Dataset items
+ + +

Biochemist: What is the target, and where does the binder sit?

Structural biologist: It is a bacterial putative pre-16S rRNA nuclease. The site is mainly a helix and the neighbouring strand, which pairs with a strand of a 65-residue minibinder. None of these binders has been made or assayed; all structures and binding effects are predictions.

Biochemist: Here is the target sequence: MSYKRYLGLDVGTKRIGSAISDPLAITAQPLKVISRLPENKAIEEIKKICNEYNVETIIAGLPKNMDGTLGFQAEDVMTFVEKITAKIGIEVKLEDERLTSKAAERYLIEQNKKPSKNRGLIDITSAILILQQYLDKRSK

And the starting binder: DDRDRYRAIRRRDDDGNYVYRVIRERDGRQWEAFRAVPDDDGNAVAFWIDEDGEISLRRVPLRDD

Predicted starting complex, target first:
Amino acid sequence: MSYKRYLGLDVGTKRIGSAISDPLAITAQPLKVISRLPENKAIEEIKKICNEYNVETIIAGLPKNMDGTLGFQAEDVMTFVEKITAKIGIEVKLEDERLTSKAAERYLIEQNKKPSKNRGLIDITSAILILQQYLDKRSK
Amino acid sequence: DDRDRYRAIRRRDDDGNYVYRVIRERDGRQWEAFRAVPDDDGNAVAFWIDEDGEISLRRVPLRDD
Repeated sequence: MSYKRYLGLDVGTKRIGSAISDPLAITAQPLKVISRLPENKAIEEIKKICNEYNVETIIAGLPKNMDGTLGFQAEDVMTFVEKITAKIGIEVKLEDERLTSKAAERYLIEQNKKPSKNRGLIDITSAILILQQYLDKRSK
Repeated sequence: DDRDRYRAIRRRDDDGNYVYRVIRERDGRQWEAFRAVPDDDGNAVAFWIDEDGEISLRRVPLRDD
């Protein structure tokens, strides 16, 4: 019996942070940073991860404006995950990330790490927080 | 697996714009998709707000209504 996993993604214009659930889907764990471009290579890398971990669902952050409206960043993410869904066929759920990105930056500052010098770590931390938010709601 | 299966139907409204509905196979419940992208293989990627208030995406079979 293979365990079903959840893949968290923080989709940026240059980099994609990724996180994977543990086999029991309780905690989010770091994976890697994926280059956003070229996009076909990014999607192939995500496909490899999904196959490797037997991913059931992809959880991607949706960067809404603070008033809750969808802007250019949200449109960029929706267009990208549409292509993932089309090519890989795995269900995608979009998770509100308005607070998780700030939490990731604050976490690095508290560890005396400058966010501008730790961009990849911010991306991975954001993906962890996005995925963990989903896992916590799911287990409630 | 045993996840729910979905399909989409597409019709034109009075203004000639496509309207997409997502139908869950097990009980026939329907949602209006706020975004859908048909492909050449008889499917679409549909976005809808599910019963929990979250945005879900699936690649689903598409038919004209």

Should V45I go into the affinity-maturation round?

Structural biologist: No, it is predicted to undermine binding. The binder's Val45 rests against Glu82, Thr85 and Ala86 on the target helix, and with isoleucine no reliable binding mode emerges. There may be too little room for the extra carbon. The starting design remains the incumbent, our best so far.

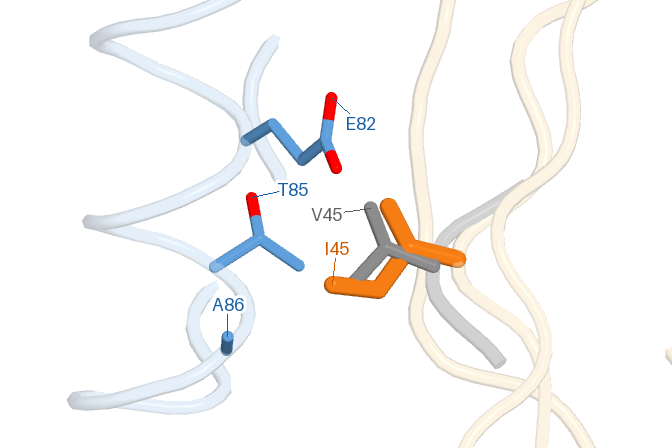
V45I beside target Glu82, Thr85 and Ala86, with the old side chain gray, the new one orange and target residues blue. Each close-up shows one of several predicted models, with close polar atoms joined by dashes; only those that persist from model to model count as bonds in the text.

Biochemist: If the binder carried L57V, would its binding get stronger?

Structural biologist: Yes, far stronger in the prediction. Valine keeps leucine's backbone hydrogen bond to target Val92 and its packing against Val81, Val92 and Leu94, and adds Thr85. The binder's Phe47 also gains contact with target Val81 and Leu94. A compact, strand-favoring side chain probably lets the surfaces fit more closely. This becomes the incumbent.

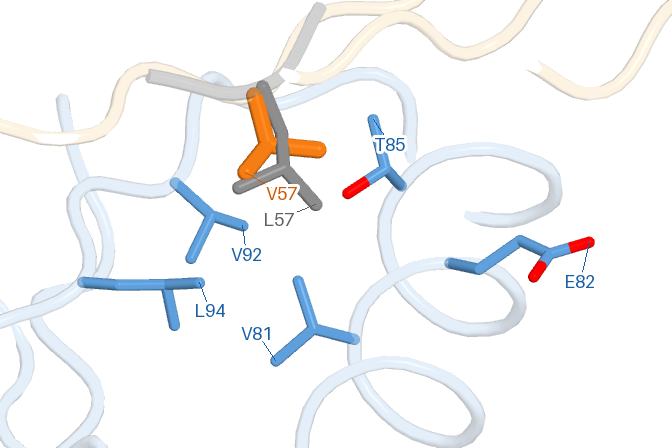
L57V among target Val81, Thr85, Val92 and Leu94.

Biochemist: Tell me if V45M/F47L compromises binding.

+ + +

Task objective -> Please transcribe every entry exactly as written, leaving the pictures out.

Answer box ->
Biochemist: What is the target, and where does the binder sit?

Structural biologist: It is a bacterial putative pre-16S rRNA nuclease. The site is mainly a helix and the neighbouring strand, which pairs with a strand of a 65-residue minibinder. None of these binders has been made or assayed; all structures and binding effects are predictions.

Biochemist: Here is the target sequence: MSYKRYLGLDVGTKRIGSAISDPLAITAQPLKVISRLPENKAIEEIKKICNEYNVETIIAGLPKNMDGTLGFQAEDVMTFVEKITAKIGIEVKLEDERLTSKAAERYLIEQNKKPSKNRGLIDITSAILILQQYLDKRSK

And the starting binder: DDRDRYRAIRRRDDDGNYVYRVIRERDGRQWEAFRAVPDDDGNAVAFWIDEDGEISLRRVPLRDD

Predicted starting complex, target first:
Amino acid sequence: MSYKRYLGLDVGTKRIGSAISDPLAITAQPLKVISRLPENKAIEEIKKICNEYNVETIIAGLPKNMDGTLGFQAEDVMTFVEKITAKIGIEVKLEDERLTSKAAERYLIEQNKKPSKNRGLIDITSAILILQQYLDKRSK
Amino acid sequence: DDRDRYRAIRRRDDDGNYVYRVIRERDGRQWEAFRAVPDDDGNAVAFWIDEDGEISLRRVPLRDD
Repeated sequence: MSYKRYLGLDVGTKRIGSAISDPLAITAQPLKVISRLPENKAIEEIKKICNEYNVETIIAGLPKNMDGTLGFQAEDVMTFVEKITAKIGIEVKLEDERLTSKAAERYLIEQNKKPSKNRGLIDITSAILILQQYLDKRSK
Repeated sequence: DDRDRYRAIRRRDDDGNYVYRVIRERDGRQWEAFRAVPDDDGNAVAFWIDEDGEISLRRVPLRDD
């Protein structure tokens, strides 16, 4: 019996942070940073991860404006995950990330790490927080 | 697996714009998709707000209504 996993993604214009659930889907764990471009290579890398971990669902952050409206960043993410869904066929759920990105930056500052010098770590931390938010709601 | 299966139907409204509905196979419940992208293989990627208030995406079979 293979365990079903959840893949968290923080989709940026240059980099994609990724996180994977543990086999029991309780905690989010770091994976890697994926280059956003070229996009076909990014999607192939995500496909490899999904196959490797037997991913059931992809959880991607949706960067809404603070008033809750969808802007250019949200449109960029929706267009990208549409292509993932089309090519890989795995269900995608979009998770509100308005607070998780700030939490990731604050976490690095508290560890005396400058966010501008730790961009990849911010991306991975954001993906962890996005995925963990989903896992916590799911287990409630 | 045993996840729910979905399909989409597409019709034109009075203004000639496509309207997409997502139908869950097990009980026939329907949602209006706020975004859908048909492909050449008889499917679409549909976005809808599910019963929990979250945005879900699936690649689903598409038919004209």

Should V45I go into the affinity-maturation round?

Structural biologist: No, it is predicted to undermine binding. The binder's Val45 rests against Glu82, Thr85 and Ala86 on the target helix, and with isoleucine no reliable binding mode emerges. There may be too little room for the extra carbon. The starting design remains the incumbent, our best so far.

V45I beside target Glu82, Thr85 and Ala86, with the old side chain gray, the new one orange and target residues blue. Each close-up shows one of several predicted models, with close polar atoms joined by dashes; only those that persist from model to model count as bonds in the text.

Biochemist: If the binder carried L57V, would its binding get stronger?

Structural biologist: Yes, far stronger in the prediction. Valine keeps leucine's backbone hydrogen bond to target Val92 and its packing against Val81, Val92 and Leu94, and adds Thr85. The binder's Phe47 also gains contact with target Val81 and Leu94. A compact, strand-favoring side chain probably lets the surfaces fit more closely. This becomes the incumbent.

L57V among target Val81, Thr85, Val92 and Leu94.

Biochemist: Tell me if V45M/F47L compromises binding.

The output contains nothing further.